In terms of wavelengths, the commonly used C band 80-channel/96-channel systems cannot meet the requirements of ultra-large data centers. Similar to wireless technologies, the spectral width has to be extended and wavelengths need to be expanded to new bands (such as ultra-wide C band and L band). This is the direction that industry research and product development are currently taking. In addition, once optical-layer platforms are deployed, the maximum number of wavelengths is fixed, and they cannot withstand frequent service interruptions caused by optical-layer reconstruction in the future. As a result, the optical-layer smooth expansion capability needs to be reserved in the initial deployment. To support wider bands, multiplexer/demultiplexer boards, electrical-layer OTU boards, and other optical-layer boards, including lasers, amplifiers, and receivers, require technological innovation.

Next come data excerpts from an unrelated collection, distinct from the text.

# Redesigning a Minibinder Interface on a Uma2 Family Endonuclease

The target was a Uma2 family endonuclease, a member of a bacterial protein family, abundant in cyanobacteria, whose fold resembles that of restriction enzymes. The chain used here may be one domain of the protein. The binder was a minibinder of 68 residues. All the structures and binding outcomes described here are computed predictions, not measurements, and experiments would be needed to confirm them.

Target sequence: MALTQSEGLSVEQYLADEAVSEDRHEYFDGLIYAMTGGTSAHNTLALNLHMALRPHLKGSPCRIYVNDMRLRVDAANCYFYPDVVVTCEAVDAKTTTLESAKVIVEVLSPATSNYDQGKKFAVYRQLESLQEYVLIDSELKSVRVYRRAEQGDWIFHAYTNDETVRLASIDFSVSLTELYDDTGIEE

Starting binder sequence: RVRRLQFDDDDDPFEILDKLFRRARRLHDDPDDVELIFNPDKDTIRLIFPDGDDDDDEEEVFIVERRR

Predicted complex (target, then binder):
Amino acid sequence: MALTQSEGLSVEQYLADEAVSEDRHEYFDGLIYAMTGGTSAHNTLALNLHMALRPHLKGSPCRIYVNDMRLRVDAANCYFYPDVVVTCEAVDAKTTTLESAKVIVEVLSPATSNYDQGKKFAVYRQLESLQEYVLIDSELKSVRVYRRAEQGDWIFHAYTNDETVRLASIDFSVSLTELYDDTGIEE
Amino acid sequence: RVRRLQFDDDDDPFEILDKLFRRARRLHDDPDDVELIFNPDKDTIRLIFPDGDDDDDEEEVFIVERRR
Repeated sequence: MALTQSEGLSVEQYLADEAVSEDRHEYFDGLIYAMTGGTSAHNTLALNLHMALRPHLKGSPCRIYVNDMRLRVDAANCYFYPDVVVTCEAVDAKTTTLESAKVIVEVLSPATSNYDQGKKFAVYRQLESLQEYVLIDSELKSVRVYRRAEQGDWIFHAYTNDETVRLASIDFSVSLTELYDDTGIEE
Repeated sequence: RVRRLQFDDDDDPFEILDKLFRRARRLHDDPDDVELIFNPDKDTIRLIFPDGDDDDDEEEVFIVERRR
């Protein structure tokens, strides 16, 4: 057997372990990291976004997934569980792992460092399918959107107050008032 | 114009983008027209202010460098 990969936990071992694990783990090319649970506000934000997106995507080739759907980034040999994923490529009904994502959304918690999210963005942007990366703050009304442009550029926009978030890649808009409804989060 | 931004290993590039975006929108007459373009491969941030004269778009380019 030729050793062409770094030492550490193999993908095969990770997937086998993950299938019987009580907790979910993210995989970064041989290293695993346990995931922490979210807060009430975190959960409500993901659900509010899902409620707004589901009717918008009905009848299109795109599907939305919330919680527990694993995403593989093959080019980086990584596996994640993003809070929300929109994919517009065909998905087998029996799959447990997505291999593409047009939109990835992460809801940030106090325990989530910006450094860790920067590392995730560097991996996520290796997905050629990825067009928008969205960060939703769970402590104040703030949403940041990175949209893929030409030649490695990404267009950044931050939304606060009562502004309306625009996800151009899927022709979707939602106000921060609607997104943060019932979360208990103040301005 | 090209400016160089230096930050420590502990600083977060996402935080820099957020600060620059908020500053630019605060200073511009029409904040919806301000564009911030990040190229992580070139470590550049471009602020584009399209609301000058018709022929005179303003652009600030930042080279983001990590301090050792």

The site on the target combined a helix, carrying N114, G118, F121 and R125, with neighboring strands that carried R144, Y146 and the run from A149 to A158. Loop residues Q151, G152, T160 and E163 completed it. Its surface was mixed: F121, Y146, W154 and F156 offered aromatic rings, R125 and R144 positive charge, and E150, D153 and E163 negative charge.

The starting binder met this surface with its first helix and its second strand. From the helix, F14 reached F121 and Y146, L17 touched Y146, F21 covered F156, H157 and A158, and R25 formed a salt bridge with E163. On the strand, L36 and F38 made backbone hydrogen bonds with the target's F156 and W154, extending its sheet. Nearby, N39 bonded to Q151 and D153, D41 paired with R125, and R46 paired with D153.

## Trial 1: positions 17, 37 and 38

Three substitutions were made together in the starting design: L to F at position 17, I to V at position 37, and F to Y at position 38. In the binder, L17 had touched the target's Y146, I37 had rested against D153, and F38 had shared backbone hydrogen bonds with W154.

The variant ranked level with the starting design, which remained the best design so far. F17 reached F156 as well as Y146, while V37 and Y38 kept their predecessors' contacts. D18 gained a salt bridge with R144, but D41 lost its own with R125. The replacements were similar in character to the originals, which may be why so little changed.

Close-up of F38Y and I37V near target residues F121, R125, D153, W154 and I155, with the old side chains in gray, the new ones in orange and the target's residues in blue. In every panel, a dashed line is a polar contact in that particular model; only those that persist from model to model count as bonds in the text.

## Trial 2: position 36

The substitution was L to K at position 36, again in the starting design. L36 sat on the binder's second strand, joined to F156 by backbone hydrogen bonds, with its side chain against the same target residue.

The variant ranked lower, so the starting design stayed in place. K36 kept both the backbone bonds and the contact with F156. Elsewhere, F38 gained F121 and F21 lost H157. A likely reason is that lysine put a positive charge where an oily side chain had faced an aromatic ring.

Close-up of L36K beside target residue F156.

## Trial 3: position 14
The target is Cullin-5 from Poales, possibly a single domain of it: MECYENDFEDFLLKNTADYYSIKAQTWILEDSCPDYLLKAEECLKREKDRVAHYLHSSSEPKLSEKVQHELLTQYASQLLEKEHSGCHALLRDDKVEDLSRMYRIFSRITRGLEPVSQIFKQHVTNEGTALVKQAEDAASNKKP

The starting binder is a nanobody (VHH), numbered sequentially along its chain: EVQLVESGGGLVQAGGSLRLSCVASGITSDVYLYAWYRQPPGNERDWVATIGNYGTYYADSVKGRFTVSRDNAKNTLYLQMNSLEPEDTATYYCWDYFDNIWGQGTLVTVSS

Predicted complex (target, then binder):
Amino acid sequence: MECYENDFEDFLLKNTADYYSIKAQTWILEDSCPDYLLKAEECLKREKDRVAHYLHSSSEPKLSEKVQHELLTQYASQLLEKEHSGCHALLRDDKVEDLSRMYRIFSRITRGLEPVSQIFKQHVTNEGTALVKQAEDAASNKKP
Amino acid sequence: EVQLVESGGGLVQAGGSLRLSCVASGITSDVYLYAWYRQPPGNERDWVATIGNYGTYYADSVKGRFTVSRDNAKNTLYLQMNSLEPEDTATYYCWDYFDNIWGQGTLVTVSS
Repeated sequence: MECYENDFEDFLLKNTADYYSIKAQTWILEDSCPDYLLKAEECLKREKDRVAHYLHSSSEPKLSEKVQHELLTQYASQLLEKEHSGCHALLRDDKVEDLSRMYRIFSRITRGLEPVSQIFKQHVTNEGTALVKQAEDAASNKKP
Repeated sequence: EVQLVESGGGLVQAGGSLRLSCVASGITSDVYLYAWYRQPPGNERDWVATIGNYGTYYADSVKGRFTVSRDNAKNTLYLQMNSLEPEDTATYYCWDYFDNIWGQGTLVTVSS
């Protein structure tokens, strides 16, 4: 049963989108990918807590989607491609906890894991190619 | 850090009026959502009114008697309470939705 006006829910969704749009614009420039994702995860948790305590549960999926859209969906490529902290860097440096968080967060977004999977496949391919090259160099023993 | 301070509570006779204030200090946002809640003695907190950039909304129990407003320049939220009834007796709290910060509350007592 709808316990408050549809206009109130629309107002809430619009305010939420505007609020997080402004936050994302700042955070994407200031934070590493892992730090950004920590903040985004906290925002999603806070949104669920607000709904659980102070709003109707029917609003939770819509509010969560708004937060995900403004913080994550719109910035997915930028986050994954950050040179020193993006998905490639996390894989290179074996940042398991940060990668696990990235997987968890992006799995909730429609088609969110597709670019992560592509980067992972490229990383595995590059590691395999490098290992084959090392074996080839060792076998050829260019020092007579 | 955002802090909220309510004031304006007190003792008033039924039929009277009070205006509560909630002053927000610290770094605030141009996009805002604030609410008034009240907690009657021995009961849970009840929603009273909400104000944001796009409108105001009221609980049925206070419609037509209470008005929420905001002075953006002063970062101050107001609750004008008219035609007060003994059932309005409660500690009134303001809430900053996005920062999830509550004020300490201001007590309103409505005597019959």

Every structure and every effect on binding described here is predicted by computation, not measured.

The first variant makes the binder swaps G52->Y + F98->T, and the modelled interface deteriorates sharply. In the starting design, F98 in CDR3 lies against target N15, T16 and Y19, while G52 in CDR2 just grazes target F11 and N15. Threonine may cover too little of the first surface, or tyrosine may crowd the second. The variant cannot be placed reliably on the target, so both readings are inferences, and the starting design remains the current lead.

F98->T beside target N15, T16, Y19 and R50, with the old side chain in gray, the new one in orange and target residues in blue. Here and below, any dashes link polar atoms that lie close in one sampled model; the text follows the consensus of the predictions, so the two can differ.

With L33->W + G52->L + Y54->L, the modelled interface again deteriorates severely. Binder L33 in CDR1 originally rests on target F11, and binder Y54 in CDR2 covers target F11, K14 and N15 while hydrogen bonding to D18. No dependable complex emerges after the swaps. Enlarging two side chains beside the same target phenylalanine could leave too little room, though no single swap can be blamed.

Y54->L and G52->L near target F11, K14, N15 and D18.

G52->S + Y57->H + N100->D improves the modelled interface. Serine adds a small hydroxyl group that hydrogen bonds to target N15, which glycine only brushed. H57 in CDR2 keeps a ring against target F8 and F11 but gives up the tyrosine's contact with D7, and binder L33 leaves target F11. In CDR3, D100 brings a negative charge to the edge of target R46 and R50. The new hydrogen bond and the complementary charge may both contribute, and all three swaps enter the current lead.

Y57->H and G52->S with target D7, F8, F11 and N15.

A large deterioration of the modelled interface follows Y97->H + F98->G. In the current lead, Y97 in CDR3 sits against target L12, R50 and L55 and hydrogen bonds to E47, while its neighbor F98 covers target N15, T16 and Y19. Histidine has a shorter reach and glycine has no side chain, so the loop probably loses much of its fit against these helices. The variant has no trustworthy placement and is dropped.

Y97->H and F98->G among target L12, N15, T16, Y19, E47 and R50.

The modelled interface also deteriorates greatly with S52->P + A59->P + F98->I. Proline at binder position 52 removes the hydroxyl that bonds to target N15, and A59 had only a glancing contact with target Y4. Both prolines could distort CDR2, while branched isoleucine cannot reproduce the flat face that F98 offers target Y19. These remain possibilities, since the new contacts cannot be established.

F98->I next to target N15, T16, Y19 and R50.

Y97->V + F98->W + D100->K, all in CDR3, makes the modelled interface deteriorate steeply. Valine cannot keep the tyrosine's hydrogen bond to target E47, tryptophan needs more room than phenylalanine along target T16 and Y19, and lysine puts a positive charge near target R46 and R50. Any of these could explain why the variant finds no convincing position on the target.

In conclusion, the key to effective DCI acceleration lies in whether the WDM-based DCI technology can effectively improve the single-wavelength rate and increase the number of wavelengths, driving technical breakthroughs in hardware design, algorithms, and system components such as chips, lasers, receivers, and amplifiers to continuously approach the Shannon limit. Currently, single-wavelength 100G/200G is the mainstream commercial DCI technology, single-wavelength 400G/600G has been successfully put into commercial use, and single-wavelength 800G is expected to be put into commercial use sometime in 2020. Let's stay tuned for its single-fiber capacity, transmission performance, and involved key technologies.
1 WDM: Wavelength Division Multiplexing. This technology concurrently transmits optical signals of two or more wavelengths through an optical fiber.
2 Polarization division multiplexing (PDM): The method used for carrying different information using waves of two orthogonal polarization states in an optical fiber.